Z założenia miasto chce bazować na powierzchni istniejącego skateparku, jednak zauważa, że w razie potrzeb teren pozwala na wprowadzenie niewielkich modyfikacji w zagospodarowaniu. Dokładny zakres będzie znany na dalszym etapie prac projektowych.
Młodzi ludzie oprócz betonowych albo jeszcze lepiej drewnianych dużych ramp, które by były bezpieczniejsze dla upadających, nie chcą zbyt wielu urządzeń. Zwłaszcza, że ich zdaniem nie będą zbyt często wykorzystywane. Mają nadzieję, że dzięki temu w budżecie inwestycji znajdzie się miejsce na lekkie zadaszenie.

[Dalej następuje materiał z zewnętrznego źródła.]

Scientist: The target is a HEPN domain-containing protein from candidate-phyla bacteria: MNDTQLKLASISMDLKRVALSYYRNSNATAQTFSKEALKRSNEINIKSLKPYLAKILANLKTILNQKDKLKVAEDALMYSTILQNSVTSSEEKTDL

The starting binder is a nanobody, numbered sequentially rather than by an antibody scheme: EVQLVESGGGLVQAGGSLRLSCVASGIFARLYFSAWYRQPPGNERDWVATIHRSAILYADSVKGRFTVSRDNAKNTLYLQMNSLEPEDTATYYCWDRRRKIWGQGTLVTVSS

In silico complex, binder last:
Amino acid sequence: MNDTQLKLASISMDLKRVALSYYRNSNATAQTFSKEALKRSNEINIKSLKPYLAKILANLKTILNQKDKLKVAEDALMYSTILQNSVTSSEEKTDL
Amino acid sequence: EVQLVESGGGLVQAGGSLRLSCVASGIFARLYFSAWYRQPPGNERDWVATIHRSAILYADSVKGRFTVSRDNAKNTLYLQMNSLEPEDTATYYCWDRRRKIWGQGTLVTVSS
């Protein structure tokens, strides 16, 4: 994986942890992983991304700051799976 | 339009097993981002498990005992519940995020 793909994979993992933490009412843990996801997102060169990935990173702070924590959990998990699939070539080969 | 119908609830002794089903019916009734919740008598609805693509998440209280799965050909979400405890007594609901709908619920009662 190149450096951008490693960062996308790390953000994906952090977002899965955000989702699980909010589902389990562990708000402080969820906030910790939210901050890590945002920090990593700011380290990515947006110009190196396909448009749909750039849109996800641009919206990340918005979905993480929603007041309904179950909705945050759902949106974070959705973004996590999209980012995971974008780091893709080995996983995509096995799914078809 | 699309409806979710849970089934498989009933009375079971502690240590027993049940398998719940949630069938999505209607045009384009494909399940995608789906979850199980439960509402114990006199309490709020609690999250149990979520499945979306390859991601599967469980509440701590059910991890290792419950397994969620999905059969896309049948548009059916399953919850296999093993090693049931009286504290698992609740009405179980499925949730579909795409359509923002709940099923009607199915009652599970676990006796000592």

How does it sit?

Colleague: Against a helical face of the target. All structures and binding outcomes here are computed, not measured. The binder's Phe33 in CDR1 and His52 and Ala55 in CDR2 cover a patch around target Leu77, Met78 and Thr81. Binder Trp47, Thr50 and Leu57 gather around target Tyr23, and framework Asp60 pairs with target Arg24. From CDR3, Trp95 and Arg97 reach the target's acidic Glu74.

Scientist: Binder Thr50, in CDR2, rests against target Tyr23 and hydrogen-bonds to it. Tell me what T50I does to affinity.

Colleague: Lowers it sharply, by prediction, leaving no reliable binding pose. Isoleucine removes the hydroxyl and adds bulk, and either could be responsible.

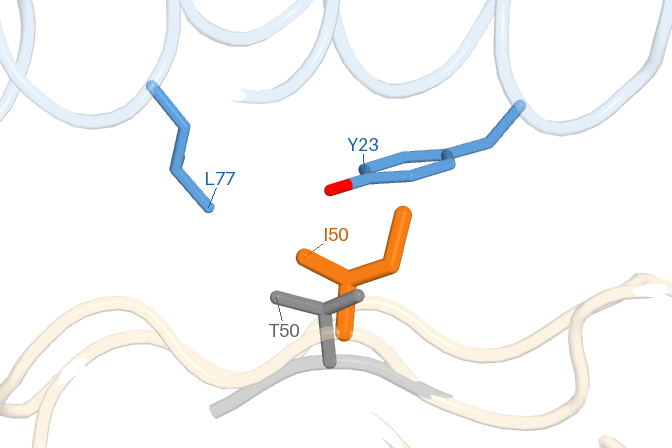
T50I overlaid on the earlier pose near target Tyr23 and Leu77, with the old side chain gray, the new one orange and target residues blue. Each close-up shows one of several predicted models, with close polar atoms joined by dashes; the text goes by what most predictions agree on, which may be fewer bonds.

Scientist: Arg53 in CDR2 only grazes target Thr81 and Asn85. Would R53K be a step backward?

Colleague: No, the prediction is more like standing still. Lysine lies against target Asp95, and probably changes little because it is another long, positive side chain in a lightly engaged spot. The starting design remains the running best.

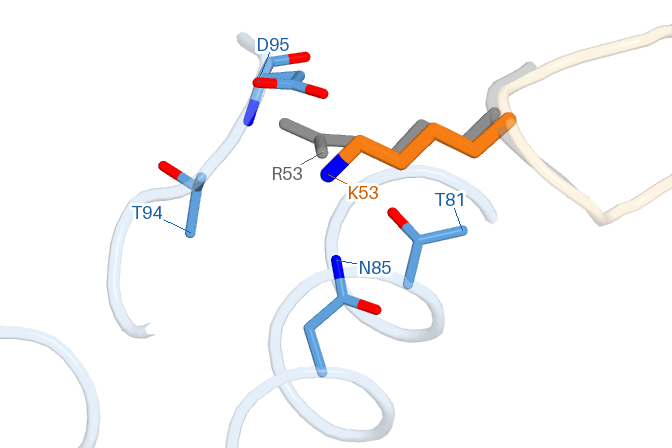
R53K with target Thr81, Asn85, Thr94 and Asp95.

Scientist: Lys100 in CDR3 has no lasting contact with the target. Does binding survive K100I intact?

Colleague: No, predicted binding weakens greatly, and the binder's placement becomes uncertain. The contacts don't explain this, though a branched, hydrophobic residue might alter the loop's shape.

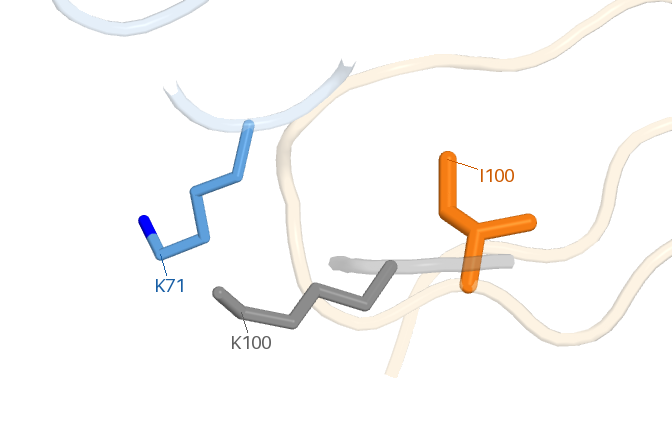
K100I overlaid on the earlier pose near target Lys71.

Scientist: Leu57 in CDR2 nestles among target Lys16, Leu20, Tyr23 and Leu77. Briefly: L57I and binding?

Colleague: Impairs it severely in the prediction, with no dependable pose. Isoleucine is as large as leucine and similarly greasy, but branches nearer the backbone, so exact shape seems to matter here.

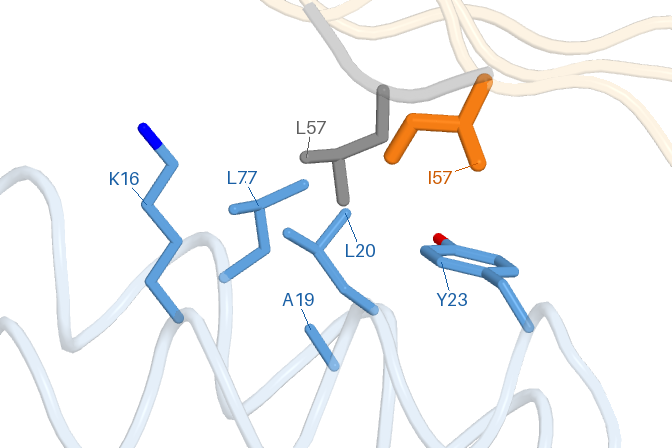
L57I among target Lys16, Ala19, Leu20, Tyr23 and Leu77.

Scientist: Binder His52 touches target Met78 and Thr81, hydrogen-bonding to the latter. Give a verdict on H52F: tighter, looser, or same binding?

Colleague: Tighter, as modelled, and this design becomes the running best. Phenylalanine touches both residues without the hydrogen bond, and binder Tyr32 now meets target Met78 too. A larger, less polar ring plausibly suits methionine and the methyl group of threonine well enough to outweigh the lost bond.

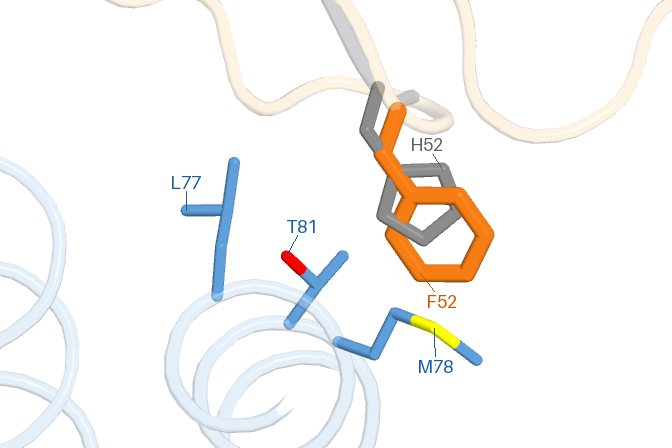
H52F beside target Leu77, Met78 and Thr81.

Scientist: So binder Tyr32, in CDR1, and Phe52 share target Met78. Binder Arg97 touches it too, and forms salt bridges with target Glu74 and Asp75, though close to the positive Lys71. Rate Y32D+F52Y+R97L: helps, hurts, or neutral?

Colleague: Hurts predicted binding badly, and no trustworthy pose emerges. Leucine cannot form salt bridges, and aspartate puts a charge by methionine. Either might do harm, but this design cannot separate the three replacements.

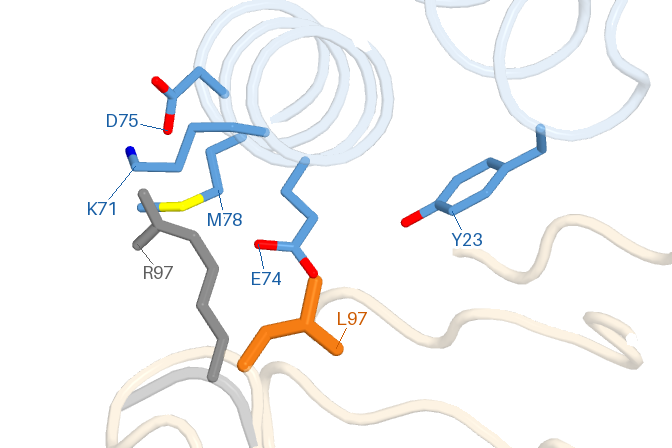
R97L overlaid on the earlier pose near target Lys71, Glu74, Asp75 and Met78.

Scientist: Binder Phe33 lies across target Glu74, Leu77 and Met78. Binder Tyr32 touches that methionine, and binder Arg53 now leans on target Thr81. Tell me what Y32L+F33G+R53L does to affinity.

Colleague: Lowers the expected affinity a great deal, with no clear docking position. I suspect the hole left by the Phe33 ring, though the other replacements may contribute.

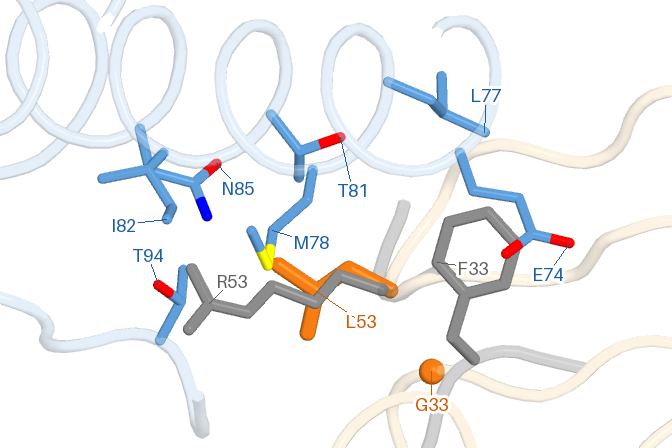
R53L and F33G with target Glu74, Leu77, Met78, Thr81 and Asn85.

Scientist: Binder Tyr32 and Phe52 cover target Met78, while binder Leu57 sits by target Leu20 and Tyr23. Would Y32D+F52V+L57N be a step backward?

– To by było świetne rozwiązanie. W Polsce może ze dwa skateparki mają ochronę przed deszczem i pozwalają na jazdę w niepogodę. Gdyby w Świdniku była jakaś płachta zbierająca wodę więcej osób by do nas przyjeżdżało z innych miast. Już teraz są z Lublina, Chełma czy Mełgwi – tłumaczy nastolatek, który określa aktualny stan skateparku jako zły.
Adepci i zaawansowani
Obiekt używany przez młodych mieszkańców ma tak długą historię, że korzystali z niego ich rodzice.
– Miejsce super, ale może wydzielić z boku strefę z łatwiejszymi rampami, bo maluszki też chcą próbować swoich sił, a często niestety przeszkadzają tym bardziej zaawansowanym. Lepiej jeżdżący muszą uważać, denerwują się. Młodszych na rowerkach i hulajnogach aż ciągnie do skateparku. Teraz już mam większe dzieci ale jak były małe trudno mi było upilnować, ciągle chciały tam spędzać czas – mówi Katarzyna Kaproń, mieszkanka Świdnika, jedna z osób, które proponują stworzenie dwóch przestrzeni.

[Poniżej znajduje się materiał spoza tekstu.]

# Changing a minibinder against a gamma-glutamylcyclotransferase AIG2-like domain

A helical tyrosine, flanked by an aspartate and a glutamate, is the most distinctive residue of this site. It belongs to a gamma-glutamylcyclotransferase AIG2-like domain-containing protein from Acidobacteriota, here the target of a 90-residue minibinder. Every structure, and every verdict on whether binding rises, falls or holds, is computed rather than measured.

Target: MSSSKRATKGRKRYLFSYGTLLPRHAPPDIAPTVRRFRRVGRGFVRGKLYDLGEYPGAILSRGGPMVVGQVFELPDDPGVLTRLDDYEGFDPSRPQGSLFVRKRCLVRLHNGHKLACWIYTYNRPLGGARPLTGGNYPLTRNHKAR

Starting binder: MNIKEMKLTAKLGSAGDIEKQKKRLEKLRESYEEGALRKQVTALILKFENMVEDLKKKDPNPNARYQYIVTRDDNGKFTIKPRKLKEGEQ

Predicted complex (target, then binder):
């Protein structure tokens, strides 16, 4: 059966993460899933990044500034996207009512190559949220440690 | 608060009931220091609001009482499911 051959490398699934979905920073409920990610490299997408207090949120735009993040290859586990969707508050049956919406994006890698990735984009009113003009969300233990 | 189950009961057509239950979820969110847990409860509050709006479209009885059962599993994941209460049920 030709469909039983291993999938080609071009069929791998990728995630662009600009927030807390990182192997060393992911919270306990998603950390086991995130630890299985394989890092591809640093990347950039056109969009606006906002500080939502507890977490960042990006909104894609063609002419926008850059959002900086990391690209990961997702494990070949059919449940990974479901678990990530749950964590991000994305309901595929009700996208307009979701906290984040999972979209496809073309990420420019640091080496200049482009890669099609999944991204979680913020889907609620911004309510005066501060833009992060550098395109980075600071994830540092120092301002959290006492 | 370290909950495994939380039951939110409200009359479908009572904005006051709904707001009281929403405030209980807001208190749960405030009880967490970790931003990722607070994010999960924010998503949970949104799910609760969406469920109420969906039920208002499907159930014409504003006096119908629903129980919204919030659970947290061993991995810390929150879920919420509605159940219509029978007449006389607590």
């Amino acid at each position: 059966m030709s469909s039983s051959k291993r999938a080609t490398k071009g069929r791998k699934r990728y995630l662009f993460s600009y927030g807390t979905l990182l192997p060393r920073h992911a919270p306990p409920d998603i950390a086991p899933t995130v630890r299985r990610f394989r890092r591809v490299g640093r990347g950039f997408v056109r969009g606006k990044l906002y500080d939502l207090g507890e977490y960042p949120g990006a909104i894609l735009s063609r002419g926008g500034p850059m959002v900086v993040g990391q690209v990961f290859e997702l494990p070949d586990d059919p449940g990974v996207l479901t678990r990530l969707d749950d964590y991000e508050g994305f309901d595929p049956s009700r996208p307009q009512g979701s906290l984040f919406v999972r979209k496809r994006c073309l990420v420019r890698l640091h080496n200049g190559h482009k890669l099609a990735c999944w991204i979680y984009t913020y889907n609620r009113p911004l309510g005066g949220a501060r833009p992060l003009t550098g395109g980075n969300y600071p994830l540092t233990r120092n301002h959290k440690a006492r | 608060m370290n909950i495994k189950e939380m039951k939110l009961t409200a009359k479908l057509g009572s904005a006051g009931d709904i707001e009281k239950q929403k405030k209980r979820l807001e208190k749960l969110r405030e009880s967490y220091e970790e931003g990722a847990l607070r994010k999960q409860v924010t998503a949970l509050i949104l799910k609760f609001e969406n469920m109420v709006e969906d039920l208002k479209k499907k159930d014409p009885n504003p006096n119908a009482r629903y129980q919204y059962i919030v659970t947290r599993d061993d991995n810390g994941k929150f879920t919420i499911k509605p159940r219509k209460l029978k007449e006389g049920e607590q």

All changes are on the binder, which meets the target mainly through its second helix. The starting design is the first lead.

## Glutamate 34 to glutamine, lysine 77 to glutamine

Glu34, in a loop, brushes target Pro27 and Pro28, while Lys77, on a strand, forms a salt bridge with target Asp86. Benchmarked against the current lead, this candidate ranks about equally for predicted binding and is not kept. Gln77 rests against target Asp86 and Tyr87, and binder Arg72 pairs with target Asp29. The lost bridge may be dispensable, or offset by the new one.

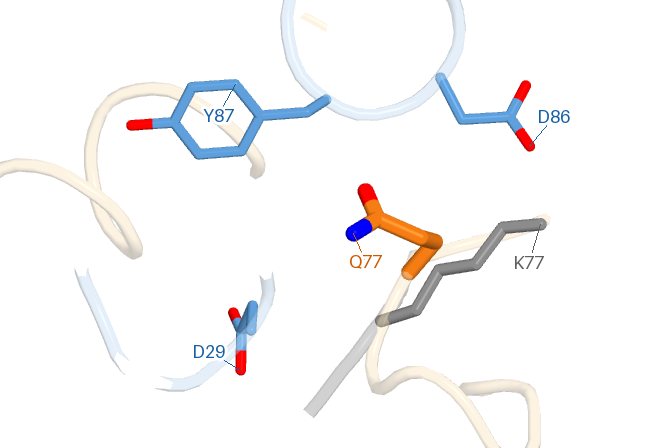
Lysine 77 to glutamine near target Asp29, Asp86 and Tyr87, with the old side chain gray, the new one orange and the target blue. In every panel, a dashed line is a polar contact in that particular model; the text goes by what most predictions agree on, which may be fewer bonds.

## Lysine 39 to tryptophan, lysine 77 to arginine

Zaawansowani użytkownicy też uważają, że to dobry pomysł z uwagi na bezpieczeństwo wszystkich.
Mieszkańcy mają nadzieję, że ani grusza ani inne drzewa nie zniknął w czasie remontu skateparku. Burmistrz zapewnił, że nie.
Miasto jeszcze w tym roku zamierza przeprowadzić postępowanie w zakresie wyboru wykonawcy na dokumentację projektową. Zadaniem projektanta będzie dokonanie wszelkich uzgodnień z gestorami sieci, przygotowanie projektów branżowych i wykonawczych oraz uzyskanie stosowanych pozwoleń na realizację inwestycji.
– Po odebraniu kompletnej dokumentacji projektowej będziemy mieli możliwość wnioskowania do instytucji zewnętrznych o wsparcie finansowe – zapowiadają władze Świdnika.